Bad array indexing is considered deadly

H. S. Teoh via Digitalmars-d digitalmars-d at puremagic.com
Wed May 31 23:11:43 PDT 2017


On Thu, Jun 01, 2017 at 03:24:02AM +0000, John Carter via Digitalmars-d wrote:
[...]
> Personally I would say the design fault is trying to build
> _everything_ into a single OS process.
> 
> The mechanism that is guaranteed, enforced by the hardware, to recover
> all resources and reset to a sane point is OS process exit.
> 
> ie. If you need "bug" tolerance, decompose your system into multiple
> processes. This actually has a large number of other benefits. (eg.
> Automagically concurrent)
[...]

Again, from an engineering standpoint, this is a tradeoff.

The self-containment of an OS-level process is good for isolating it
from affecting other processes, but they come with a cost.  In the case
of vibe.d, while I can't speak for the design rationales because I'm not
involved in its development, it does appear to me that fibres were
chosen because of their very low context-switch cost and memory
requirements.  If you were to turn the fibres into full-blown processes,
that means incurring the cost of saving/restoring the full process
context, because that's what it takes to achieve independence between
processes.
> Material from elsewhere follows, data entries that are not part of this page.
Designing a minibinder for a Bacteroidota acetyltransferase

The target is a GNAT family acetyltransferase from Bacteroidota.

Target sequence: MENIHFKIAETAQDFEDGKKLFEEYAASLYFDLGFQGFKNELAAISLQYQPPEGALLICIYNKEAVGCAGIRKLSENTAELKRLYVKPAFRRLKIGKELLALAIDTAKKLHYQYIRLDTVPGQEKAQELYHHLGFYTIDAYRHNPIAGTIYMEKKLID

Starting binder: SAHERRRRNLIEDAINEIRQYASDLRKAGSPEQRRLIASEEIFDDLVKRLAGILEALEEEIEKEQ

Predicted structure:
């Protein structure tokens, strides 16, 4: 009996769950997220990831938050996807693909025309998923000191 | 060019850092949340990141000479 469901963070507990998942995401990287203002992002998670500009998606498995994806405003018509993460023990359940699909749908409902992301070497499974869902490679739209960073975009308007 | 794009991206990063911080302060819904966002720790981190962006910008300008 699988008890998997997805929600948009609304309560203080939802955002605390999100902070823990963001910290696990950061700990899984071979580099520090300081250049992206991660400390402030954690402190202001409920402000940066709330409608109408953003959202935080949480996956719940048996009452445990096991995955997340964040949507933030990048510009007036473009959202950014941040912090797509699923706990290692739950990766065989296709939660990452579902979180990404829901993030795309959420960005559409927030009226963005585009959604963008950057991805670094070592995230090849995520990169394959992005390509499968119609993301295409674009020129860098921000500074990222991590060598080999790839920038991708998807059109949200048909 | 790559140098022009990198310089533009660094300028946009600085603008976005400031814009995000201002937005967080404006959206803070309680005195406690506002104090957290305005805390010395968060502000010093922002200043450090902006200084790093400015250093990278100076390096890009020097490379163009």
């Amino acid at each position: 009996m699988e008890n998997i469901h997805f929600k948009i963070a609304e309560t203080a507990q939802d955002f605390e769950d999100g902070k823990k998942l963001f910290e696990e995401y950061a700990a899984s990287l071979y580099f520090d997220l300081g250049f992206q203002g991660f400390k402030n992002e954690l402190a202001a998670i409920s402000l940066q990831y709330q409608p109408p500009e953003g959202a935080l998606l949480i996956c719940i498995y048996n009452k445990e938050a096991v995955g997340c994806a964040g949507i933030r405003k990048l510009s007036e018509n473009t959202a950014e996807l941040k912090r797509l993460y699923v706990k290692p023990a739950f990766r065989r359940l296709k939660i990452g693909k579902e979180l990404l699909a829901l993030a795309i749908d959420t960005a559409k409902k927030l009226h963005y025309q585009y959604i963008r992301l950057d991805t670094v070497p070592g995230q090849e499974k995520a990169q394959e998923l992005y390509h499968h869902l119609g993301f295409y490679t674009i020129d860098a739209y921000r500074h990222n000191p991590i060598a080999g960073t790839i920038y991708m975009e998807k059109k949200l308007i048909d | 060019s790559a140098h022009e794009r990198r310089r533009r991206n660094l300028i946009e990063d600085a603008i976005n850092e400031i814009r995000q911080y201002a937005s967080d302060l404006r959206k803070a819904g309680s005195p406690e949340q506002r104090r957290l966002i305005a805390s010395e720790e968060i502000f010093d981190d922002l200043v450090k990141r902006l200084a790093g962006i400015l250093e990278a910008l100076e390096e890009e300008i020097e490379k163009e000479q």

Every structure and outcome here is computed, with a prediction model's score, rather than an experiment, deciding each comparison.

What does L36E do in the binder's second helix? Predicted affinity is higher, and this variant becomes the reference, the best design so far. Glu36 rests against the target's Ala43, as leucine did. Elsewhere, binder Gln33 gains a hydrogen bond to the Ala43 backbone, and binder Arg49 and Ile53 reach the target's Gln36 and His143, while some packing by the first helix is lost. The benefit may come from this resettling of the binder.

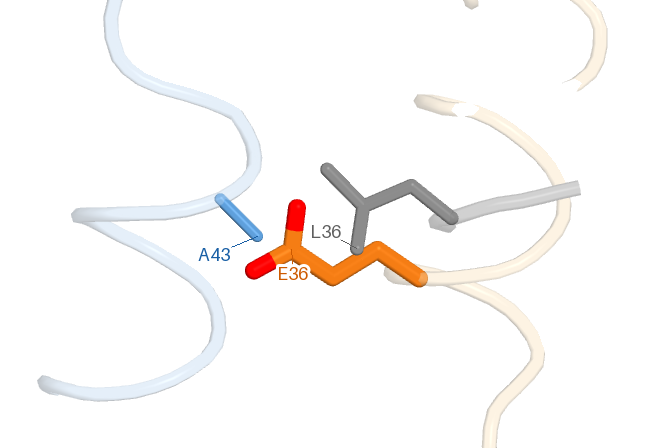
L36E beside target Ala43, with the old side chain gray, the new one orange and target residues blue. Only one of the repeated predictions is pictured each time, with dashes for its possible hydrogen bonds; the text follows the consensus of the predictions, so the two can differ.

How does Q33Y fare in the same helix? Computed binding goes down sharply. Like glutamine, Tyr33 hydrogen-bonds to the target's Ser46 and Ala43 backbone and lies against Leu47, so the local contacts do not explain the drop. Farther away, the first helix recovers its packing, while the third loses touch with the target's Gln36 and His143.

You need a bigger memory footprint because each process needs
to have its own copy of data in order to ensure independence.

It may very well be that for your particular design, process
independence is important, so this price may be well worth paying.

The fibre route chosen by vibe.d comes with the advantage of faster
context switches and smaller memory footprint (and probably other perks
as well), but the price you pay for that performance boost is that the
fibres are not self-contained and isolated from each other.  So if one
fibre goes awry, you can no longer guarantee that the other fibres
aren't also compromised. Hence if you wish to guarantee safety in case
of logic errors like out-of-bounds array accesses, you're forced to have
to reset the entire process before you can be absolutely sure you're
back in a sane state.

Which route to choose depends on the particulars of what you're trying
to achieve, and how much / whether you're willing to pay the price to
achieve what you want.


T

-- 
Today's society is one of specialization: as you grow, you learn more and more about less and less. Eventually, you know everything about nothing.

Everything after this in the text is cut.